You could cry from the moistness of this amazing pumpkin chocolate cake, and the rich icing will please anyone’s sweet craving.

Servings: 12
Yield: 2 dozen

Ingredients

  1. ½ cup butter
  2. ⅓ cup white sugar
  3. ⅓ cup dark corn syrup
  4. 1 egg, separated
  5. 1 ¼ cups all-purpose flour
  6. 1 cup finely chopped walnuts
  7. 1 cup any flavor fruit jam

Instructions

  1. In a medium bowl, cream together the butter and sugar. Stir in the corn syrup and egg yolk. Gradually stir in the flour until fully incorporated. Cover and chill for at least 1/2 hour.
  2. Preheat oven to 325 degrees F (165 degrees C). Lightly grease baking sheets.
  3. Roll dough into 1 inch balls, dip them in the egg white, then roll them in the nuts. Place cookies on the prepared cookie sheet 2 inches apart. Using your finger, make an indention in the center of each cookie.
  4. Bake for 20 to 25 minutes in the preheated oven, or until golden. Fill each indention with a small amount of jam while cookies are still warm. Allow cookies to cool on the baking sheets.

Nutrition Facts

Calories 306 kcal
Carbohydrate 42 g
Cholesterol 36 mg
Dietary Fiber 1 g
Protein 4 g
Saturated Fat 6 g
Sodium 83 mg
Sugars 21 g
Fat 15 g
Unsaturated Fat 0 g

Reviews

Brian Wilson
Yummy cookie.. easy to make. i had some homemade persimmon jam so I used that. I let the dough chill several hours and found that putting the dough back in the fridge between batches kept the cookies from spreading. When I left the dough out, they spread more.
Christopher Sullivan
these didn’t come out like I thought they would. maybe I did something wrong
Courtney Wells
While these tasted good, they spread everywhere for me.
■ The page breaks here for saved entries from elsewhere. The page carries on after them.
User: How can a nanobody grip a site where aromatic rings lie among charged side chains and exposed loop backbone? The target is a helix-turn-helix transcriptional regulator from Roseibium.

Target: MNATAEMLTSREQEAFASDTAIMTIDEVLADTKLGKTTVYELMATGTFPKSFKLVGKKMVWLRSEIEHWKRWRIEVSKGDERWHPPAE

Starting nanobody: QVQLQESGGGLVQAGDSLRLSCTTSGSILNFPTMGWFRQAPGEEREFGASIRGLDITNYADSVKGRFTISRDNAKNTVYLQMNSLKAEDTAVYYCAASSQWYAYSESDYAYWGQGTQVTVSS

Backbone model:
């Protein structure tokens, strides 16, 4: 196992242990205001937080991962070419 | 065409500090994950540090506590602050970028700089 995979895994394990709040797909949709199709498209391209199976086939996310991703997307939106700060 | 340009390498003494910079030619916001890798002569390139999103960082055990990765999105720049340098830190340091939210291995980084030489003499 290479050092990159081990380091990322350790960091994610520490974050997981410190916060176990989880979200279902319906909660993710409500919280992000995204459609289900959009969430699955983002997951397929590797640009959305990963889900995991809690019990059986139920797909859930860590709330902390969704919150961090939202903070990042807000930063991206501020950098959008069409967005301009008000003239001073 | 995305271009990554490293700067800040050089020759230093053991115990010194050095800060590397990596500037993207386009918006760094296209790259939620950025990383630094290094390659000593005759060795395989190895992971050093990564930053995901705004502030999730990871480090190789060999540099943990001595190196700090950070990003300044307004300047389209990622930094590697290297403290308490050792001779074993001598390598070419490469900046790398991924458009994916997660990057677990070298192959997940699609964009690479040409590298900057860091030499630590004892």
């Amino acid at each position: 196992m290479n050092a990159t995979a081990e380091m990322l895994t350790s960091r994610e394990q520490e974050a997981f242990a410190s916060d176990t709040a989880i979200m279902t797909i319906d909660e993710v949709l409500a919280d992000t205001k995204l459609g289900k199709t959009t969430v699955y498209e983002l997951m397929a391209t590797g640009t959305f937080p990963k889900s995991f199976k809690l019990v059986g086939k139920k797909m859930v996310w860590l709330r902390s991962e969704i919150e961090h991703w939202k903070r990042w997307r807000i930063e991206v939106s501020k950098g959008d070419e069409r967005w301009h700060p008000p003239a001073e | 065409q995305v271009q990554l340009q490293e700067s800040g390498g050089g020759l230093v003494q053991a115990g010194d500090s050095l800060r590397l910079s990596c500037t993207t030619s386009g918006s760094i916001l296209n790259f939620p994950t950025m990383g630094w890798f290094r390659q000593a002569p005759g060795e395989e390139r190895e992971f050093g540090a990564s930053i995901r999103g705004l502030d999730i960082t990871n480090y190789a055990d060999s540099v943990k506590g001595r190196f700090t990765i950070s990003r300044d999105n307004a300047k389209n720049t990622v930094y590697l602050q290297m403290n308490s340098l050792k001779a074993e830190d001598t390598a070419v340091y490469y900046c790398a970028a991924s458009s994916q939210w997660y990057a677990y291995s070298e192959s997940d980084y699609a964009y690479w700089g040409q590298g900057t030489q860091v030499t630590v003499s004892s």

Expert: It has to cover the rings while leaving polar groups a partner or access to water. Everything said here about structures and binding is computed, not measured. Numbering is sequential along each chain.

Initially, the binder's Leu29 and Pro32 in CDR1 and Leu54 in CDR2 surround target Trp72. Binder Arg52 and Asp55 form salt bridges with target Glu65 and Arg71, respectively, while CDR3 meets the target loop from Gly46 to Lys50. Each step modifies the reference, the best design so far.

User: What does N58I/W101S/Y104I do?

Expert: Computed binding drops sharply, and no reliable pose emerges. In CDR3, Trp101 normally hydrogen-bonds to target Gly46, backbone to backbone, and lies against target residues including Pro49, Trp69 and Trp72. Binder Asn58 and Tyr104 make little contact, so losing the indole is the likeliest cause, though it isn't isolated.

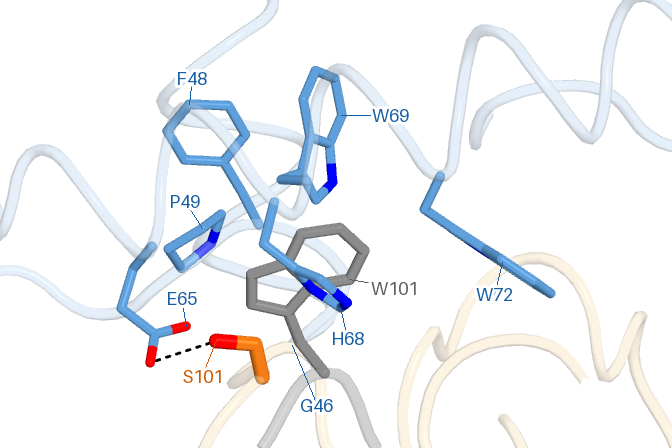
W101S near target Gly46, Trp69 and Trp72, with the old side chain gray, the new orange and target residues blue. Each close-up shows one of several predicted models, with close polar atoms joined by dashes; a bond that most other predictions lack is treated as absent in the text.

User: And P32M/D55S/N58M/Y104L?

I added jam before baking on most of them, the ones I indented and baked without had no indentation left once baked. Maybe they needed more flour in the recipe. I also baked some without rolling in the nuts. They spread almost completely flat. I think it could also use some vanilla in the dough. I like the almond shortbread thumbprints better. Thanks anyway!
Andrew Johnson
While these tasted good, they spread everywhere for me. I added jam before baking on most of them, the ones I indented and baked without had no indentation left once baked. Maybe they needed more flour in the recipe. I also baked some without rolling in the nuts. They spread almost completely flat. I think it could also use some vanilla in the dough. I like the almond shortbread thumbprints better. Thanks anyway!
Nicholas Guerrero
These are excellent. I made a batch for my choir and they were devoured within minutes. The recipe made about two dozen. There was no opportunity for the jam to fall out because the cookies never made it into a cookie jar. Also, the jam dries out a little and adheres to the cookie as it cools. I’d like to give this four and a HALF stars.